§ **Activity**
Exactly as written, output each of the lines below, with no images.

Records from a dataset:
[Start of section]
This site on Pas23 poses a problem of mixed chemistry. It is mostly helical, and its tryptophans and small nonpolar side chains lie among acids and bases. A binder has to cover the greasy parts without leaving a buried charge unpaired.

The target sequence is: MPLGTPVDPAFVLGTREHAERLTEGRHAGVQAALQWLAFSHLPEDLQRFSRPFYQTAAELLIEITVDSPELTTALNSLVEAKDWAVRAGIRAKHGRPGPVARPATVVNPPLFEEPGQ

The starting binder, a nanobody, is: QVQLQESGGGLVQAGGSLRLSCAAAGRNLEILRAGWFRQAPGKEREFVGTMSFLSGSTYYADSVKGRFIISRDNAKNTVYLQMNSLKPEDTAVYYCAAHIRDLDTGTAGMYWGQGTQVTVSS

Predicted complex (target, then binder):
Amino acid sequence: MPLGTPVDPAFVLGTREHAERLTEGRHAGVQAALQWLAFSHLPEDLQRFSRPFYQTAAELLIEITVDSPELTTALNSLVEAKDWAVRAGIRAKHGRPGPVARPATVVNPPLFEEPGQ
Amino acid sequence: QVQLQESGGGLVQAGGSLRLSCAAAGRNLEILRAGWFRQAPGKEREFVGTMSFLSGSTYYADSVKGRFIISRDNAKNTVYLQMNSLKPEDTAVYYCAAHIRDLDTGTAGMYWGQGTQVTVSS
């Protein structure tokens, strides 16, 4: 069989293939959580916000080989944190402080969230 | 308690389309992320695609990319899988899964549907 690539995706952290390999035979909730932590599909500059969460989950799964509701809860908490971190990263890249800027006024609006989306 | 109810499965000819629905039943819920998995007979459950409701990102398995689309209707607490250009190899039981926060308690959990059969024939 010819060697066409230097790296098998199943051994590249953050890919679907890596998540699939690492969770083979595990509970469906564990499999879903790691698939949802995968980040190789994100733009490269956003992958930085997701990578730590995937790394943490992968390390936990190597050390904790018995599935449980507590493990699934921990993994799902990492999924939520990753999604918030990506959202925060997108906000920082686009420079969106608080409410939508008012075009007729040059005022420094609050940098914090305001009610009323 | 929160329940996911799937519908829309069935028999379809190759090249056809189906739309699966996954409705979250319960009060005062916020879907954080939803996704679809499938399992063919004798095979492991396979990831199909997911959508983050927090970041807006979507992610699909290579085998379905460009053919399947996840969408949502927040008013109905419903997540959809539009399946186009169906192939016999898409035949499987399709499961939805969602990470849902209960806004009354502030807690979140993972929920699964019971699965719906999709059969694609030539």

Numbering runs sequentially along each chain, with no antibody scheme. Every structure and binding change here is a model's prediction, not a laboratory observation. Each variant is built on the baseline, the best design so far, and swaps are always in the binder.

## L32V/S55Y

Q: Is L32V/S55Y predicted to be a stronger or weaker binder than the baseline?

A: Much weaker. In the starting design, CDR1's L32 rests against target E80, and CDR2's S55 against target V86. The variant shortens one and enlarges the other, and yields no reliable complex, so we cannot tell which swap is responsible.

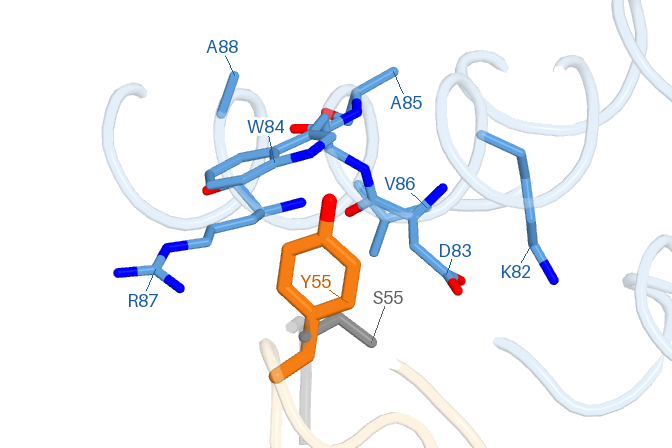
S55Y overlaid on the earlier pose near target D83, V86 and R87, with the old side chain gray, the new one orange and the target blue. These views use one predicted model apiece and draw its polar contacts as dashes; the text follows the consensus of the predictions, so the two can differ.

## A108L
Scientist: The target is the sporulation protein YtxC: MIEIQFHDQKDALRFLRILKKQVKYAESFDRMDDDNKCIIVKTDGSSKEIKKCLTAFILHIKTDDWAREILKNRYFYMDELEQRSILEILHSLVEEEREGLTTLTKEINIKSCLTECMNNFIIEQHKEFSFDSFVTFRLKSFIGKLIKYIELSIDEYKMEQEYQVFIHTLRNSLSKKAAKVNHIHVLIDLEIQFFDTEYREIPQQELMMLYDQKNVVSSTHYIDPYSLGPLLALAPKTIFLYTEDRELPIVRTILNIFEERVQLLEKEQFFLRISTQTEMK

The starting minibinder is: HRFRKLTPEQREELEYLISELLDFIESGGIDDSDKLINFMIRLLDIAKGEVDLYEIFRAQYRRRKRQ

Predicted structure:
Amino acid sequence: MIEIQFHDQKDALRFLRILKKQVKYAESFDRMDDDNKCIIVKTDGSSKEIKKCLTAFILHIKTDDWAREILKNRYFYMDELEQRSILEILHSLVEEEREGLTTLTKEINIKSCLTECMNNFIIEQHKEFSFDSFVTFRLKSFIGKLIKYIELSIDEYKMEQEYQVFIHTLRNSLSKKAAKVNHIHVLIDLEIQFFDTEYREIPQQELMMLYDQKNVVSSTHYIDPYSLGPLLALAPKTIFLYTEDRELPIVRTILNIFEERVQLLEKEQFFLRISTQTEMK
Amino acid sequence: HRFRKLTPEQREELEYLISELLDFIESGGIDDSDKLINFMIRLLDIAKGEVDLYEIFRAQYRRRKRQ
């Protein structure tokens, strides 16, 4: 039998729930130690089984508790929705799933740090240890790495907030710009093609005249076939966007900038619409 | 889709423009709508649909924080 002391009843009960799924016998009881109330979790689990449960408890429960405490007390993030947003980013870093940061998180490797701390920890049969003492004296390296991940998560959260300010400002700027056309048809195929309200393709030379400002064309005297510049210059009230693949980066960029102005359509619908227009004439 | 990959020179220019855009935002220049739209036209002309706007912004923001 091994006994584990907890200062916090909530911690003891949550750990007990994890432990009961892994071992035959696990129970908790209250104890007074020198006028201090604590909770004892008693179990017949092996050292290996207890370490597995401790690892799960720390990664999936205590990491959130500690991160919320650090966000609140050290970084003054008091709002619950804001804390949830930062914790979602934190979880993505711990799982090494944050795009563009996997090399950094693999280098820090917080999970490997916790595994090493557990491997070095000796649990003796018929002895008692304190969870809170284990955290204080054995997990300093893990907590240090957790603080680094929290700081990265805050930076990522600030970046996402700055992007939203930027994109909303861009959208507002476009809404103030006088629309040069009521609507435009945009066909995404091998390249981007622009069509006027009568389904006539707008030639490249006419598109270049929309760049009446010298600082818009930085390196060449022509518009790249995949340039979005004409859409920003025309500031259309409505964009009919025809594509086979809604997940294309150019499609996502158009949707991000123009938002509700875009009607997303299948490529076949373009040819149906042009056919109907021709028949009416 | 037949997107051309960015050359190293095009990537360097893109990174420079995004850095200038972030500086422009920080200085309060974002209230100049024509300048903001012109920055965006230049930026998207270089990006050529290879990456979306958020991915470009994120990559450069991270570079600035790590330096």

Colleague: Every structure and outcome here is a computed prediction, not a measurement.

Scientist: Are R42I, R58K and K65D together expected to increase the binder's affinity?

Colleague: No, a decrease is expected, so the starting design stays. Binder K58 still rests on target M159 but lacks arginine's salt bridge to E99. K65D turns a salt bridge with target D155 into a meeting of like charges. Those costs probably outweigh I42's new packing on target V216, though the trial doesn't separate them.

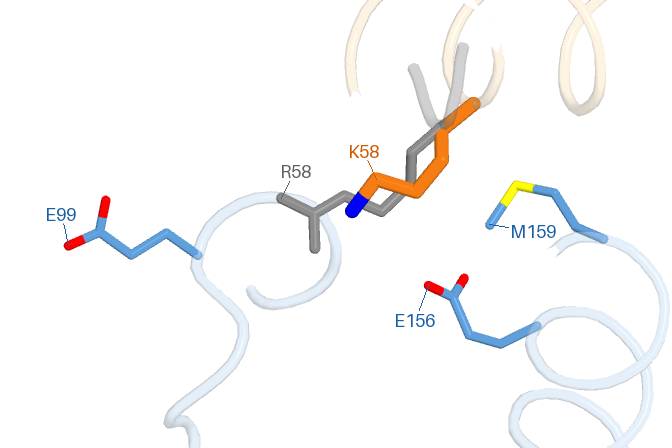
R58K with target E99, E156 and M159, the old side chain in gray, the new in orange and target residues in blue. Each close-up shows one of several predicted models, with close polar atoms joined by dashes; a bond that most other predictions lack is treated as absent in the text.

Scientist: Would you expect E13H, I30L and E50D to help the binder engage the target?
[End of section]
§ **Task output**
This site on Pas23 poses a problem of mixed chemistry. It is mostly helical, and its tryptophans and small nonpolar side chains lie among acids and bases. A binder has to cover the greasy parts without leaving a buried charge unpaired.

The target sequence is: MPLGTPVDPAFVLGTREHAERLTEGRHAGVQAALQWLAFSHLPEDLQRFSRPFYQTAAELLIEITVDSPELTTALNSLVEAKDWAVRAGIRAKHGRPGPVARPATVVNPPLFEEPGQ

The starting binder, a nanobody, is: QVQLQESGGGLVQAGGSLRLSCAAAGRNLEILRAGWFRQAPGKEREFVGTMSFLSGSTYYADSVKGRFIISRDNAKNTVYLQMNSLKPEDTAVYYCAAHIRDLDTGTAGMYWGQGTQVTVSS

Predicted complex (target, then binder):
Amino acid sequence: MPLGTPVDPAFVLGTREHAERLTEGRHAGVQAALQWLAFSHLPEDLQRFSRPFYQTAAELLIEITVDSPELTTALNSLVEAKDWAVRAGIRAKHGRPGPVARPATVVNPPLFEEPGQ
Amino acid sequence: QVQLQESGGGLVQAGGSLRLSCAAAGRNLEILRAGWFRQAPGKEREFVGTMSFLSGSTYYADSVKGRFIISRDNAKNTVYLQMNSLKPEDTAVYYCAAHIRDLDTGTAGMYWGQGTQVTVSS
């Protein structure tokens, strides 16, 4: 069989293939959580916000080989944190402080969230 | 308690389309992320695609990319899988899964549907 690539995706952290390999035979909730932590599909500059969460989950799964509701809860908490971190990263890249800027006024609006989306 | 109810499965000819629905039943819920998995007979459950409701990102398995689309209707607490250009190899039981926060308690959990059969024939 010819060697066409230097790296098998199943051994590249953050890919679907890596998540699939690492969770083979595990509970469906564990499999879903790691698939949802995968980040190789994100733009490269956003992958930085997701990578730590995937790394943490992968390390936990190597050390904790018995599935449980507590493990699934921990993994799902990492999924939520990753999604918030990506959202925060997108906000920082686009420079969106608080409410939508008012075009007729040059005022420094609050940098914090305001009610009323 | 929160329940996911799937519908829309069935028999379809190759090249056809189906739309699966996954409705979250319960009060005062916020879907954080939803996704679809499938399992063919004798095979492991396979990831199909997911959508983050927090970041807006979507992610699909290579085998379905460009053919399947996840969408949502927040008013109905419903997540959809539009399946186009169906192939016999898409035949499987399709499961939805969602990470849902209960806004009354502030807690979140993972929920699964019971699965719906999709059969694609030539």

Numbering runs sequentially along each chain, with no antibody scheme. Every structure and binding change here is a model's prediction, not a laboratory observation. Each variant is built on the baseline, the best design so far, and swaps are always in the binder.

## L32V/S55Y

Q: Is L32V/S55Y predicted to be a stronger or weaker binder than the baseline?

A: Much weaker. In the starting design, CDR1's L32 rests against target E80, and CDR2's S55 against target V86. The variant shortens one and enlarges the other, and yields no reliable complex, so we cannot tell which swap is responsible.

S55Y overlaid on the earlier pose near target D83, V86 and R87, with the old side chain gray, the new one orange and the target blue. These views use one predicted model apiece and draw its polar contacts as dashes; the text follows the consensus of the predictions, so the two can differ.

## A108L
Scientist: The target is the sporulation protein YtxC: MIEIQFHDQKDALRFLRILKKQVKYAESFDRMDDDNKCIIVKTDGSSKEIKKCLTAFILHIKTDDWAREILKNRYFYMDELEQRSILEILHSLVEEEREGLTTLTKEINIKSCLTECMNNFIIEQHKEFSFDSFVTFRLKSFIGKLIKYIELSIDEYKMEQEYQVFIHTLRNSLSKKAAKVNHIHVLIDLEIQFFDTEYREIPQQELMMLYDQKNVVSSTHYIDPYSLGPLLALAPKTIFLYTEDRELPIVRTILNIFEERVQLLEKEQFFLRISTQTEMK

The starting minibinder is: HRFRKLTPEQREELEYLISELLDFIESGGIDDSDKLINFMIRLLDIAKGEVDLYEIFRAQYRRRKRQ

Predicted structure:
Amino acid sequence: MIEIQFHDQKDALRFLRILKKQVKYAESFDRMDDDNKCIIVKTDGSSKEIKKCLTAFILHIKTDDWAREILKNRYFYMDELEQRSILEILHSLVEEEREGLTTLTKEINIKSCLTECMNNFIIEQHKEFSFDSFVTFRLKSFIGKLIKYIELSIDEYKMEQEYQVFIHTLRNSLSKKAAKVNHIHVLIDLEIQFFDTEYREIPQQELMMLYDQKNVVSSTHYIDPYSLGPLLALAPKTIFLYTEDRELPIVRTILNIFEERVQLLEKEQFFLRISTQTEMK
Amino acid sequence: HRFRKLTPEQREELEYLISELLDFIESGGIDDSDKLINFMIRLLDIAKGEVDLYEIFRAQYRRRKRQ
């Protein structure tokens, strides 16, 4: 039998729930130690089984508790929705799933740090240890790495907030710009093609005249076939966007900038619409 | 889709423009709508649909924080 002391009843009960799924016998009881109330979790689990449960408890429960405490007390993030947003980013870093940061998180490797701390920890049969003492004296390296991940998560959260300010400002700027056309048809195929309200393709030379400002064309005297510049210059009230693949980066960029102005359509619908227009004439 | 990959020179220019855009935002220049739209036209002309706007912004923001 091994006994584990907890200062916090909530911690003891949550750990007990994890432990009961892994071992035959696990129970908790209250104890007074020198006028201090604590909770004892008693179990017949092996050292290996207890370490597995401790690892799960720390990664999936205590990491959130500690991160919320650090966000609140050290970084003054008091709002619950804001804390949830930062914790979602934190979880993505711990799982090494944050795009563009996997090399950094693999280098820090917080999970490997916790595994090493557990491997070095000796649990003796018929002895008692304190969870809170284990955290204080054995997990300093893990907590240090957790603080680094929290700081990265805050930076990522600030970046996402700055992007939203930027994109909303861009959208507002476009809404103030006088629309040069009521609507435009945009066909995404091998390249981007622009069509006027009568389904006539707008030639490249006419598109270049929309760049009446010298600082818009930085390196060449022509518009790249995949340039979005004409859409920003025309500031259309409505964009009919025809594509086979809604997940294309150019499609996502158009949707991000123009938002509700875009009607997303299948490529076949373009040819149906042009056919109907021709028949009416 | 037949997107051309960015050359190293095009990537360097893109990174420079995004850095200038972030500086422009920080200085309060974002209230100049024509300048903001012109920055965006230049930026998207270089990006050529290879990456979306958020991915470009994120990559450069991270570079600035790590330096």

Colleague: Every structure and outcome here is a computed prediction, not a measurement.

Scientist: Are R42I, R58K and K65D together expected to increase the binder's affinity?

Colleague: No, a decrease is expected, so the starting design stays. Binder K58 still rests on target M159 but lacks arginine's salt bridge to E99. K65D turns a salt bridge with target D155 into a meeting of like charges. Those costs probably outweigh I42's new packing on target V216, though the trial doesn't separate them.

R58K with target E99, E156 and M159, the old side chain in gray, the new in orange and target residues in blue. Each close-up shows one of several predicted models, with close polar atoms joined by dashes; a bond that most other predictions lack is treated as absent in the text.

Scientist: Would you expect E13H, I30L and E50D to help the binder engage the target?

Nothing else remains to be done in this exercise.